Solon kimdir?
Solon: MÖ 630-560. Atina'lı devlet adamı ve şair.
Soylu bir aileye mensuptu.
Zeytinyağı ticareti ile uğraştı, pek çok ülkeyi gezdi.
Atina’da alt ve üst tabaka sınılar arasında meydana gelen gerilimi yatıştırmak amacıyla MÖ 594'te soylu kesimler onu “anayasayı yeniden biçimlendirmek ve yeni uyasalar getirmekle görevlendirdiler ve önüne hiçbir kısıtlama çıkarmadılar.” Bu geniş yetkileri ile tiran olabilirdi ancak görev bilinci ile hareket etti, toplumun çıkarını gözetti.
Aristokrat ailelerin yönetim üzerindeki etkisini azaltmayı amaçladı.
Siyasi hayata katılabilmek için soyca asil olmak zorunlu olmaktan çıkarıldı, yurttaşları gelirlerine göre dört sınıfa ayırdı, üstlenebilecekleri resmi görevleri belirledi.
Yöneticilerin seçilmesine ilişkin düzenlemeler yaptı, yeni bir mahkeme sistemi kurdu. Yürürlükte olan Drakon yasalarından daha insancıl yasalar çıkarmıştır. Örneğin kişilerin özgürlüğünü rehin alarak borç vermeyi yasaklayarak borca bağlı köleliği ortadan kaldırdı.

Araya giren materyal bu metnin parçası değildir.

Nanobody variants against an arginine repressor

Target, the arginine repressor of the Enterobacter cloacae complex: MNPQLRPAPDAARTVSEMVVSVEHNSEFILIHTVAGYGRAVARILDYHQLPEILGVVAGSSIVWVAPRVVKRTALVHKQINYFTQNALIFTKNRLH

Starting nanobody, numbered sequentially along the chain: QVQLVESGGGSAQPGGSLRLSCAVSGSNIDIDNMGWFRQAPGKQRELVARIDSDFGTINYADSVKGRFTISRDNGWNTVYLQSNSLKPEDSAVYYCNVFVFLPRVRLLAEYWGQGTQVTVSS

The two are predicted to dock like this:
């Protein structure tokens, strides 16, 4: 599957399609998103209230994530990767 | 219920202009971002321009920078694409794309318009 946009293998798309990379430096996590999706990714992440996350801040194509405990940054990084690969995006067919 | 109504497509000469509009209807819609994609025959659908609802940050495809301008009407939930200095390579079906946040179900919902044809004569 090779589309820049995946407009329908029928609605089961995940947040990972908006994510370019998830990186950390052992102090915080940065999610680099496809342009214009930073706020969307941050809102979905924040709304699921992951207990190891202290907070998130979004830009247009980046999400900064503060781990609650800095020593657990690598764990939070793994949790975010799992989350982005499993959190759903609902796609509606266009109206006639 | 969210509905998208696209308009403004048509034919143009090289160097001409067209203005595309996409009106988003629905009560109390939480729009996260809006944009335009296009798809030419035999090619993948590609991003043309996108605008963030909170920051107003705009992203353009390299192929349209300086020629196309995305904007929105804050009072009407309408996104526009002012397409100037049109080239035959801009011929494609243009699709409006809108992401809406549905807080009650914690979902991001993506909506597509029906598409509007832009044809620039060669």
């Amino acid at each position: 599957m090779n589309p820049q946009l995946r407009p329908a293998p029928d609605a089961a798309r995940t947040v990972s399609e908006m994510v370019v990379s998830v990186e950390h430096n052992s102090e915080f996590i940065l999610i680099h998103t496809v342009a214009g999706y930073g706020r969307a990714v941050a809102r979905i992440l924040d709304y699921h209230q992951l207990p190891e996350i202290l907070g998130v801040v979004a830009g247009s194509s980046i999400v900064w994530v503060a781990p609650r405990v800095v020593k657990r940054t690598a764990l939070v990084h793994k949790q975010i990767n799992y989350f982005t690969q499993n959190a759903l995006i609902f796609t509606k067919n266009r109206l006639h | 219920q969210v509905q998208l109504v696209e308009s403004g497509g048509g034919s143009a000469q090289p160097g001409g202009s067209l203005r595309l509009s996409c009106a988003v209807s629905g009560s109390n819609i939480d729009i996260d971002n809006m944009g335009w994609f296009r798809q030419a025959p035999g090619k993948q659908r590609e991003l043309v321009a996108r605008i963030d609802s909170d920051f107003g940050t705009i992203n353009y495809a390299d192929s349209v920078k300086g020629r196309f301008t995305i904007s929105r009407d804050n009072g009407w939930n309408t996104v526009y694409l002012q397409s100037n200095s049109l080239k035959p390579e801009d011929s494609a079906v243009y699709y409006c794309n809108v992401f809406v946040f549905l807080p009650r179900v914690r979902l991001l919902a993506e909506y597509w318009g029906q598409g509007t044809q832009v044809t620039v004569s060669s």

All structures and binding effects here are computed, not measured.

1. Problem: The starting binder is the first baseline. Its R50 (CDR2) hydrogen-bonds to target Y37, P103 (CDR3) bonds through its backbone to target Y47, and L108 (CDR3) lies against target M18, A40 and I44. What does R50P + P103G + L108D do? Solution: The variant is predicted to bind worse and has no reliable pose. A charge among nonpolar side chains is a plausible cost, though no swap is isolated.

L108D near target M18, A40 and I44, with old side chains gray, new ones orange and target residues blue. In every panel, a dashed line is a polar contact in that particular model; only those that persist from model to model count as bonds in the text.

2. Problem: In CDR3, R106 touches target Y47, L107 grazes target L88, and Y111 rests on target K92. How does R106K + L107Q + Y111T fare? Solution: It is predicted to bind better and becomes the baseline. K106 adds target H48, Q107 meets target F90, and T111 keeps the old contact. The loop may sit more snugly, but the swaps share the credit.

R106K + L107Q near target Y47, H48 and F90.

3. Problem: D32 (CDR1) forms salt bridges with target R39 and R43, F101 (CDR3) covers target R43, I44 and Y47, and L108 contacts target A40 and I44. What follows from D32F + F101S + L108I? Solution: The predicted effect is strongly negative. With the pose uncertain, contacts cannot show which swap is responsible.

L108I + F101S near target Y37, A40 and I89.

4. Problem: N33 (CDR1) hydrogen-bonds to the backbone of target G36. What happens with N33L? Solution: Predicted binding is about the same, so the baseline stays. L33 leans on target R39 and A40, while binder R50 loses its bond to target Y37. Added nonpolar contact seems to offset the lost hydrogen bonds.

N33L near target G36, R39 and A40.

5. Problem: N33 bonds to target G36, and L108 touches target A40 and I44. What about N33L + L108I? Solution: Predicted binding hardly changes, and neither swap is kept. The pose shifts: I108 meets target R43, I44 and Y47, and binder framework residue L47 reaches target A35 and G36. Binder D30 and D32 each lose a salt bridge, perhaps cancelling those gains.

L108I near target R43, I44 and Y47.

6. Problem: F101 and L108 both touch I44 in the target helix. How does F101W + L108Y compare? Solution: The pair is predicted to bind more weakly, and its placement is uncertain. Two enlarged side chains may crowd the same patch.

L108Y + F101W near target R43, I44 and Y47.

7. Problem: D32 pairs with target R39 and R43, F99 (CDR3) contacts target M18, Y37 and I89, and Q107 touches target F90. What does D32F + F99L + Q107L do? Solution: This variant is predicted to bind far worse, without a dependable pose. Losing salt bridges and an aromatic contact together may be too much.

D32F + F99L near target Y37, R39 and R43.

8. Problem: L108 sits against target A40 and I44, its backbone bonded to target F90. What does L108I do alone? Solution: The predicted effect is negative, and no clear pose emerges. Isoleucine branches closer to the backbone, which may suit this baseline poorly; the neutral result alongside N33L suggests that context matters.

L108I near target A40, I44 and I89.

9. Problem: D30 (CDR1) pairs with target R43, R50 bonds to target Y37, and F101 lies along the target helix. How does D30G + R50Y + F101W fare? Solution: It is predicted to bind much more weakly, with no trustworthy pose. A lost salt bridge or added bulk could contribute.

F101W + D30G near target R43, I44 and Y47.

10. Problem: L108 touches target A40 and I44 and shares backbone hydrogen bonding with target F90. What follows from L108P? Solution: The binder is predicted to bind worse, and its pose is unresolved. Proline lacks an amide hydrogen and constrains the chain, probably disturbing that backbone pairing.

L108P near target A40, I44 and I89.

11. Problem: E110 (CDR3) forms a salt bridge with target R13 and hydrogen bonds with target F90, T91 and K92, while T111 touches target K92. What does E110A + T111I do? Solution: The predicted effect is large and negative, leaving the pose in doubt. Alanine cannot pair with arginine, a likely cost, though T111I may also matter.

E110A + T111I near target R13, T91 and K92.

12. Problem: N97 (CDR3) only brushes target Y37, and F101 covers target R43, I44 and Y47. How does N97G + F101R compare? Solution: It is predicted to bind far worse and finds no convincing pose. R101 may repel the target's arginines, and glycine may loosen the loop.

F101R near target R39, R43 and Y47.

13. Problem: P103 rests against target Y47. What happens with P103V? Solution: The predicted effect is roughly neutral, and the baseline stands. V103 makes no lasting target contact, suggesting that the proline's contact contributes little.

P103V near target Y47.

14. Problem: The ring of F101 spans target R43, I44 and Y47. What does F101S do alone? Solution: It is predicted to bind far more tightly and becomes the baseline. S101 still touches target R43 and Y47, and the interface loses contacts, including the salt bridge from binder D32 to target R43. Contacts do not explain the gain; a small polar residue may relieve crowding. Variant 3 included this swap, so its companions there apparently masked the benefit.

Atina dışında yaşayan yetenekli sanatçı ve ustaların Atina'ya yerleşmelerini özendirdi.
On yıl süreyle geçerli olması kararlaştırılan yasalar herkesin görebilmesi için döner ahşap tabletlere yazıldı. Uyguladığı reformlar Atina'nın kalkınmasını hızlandırmıştır.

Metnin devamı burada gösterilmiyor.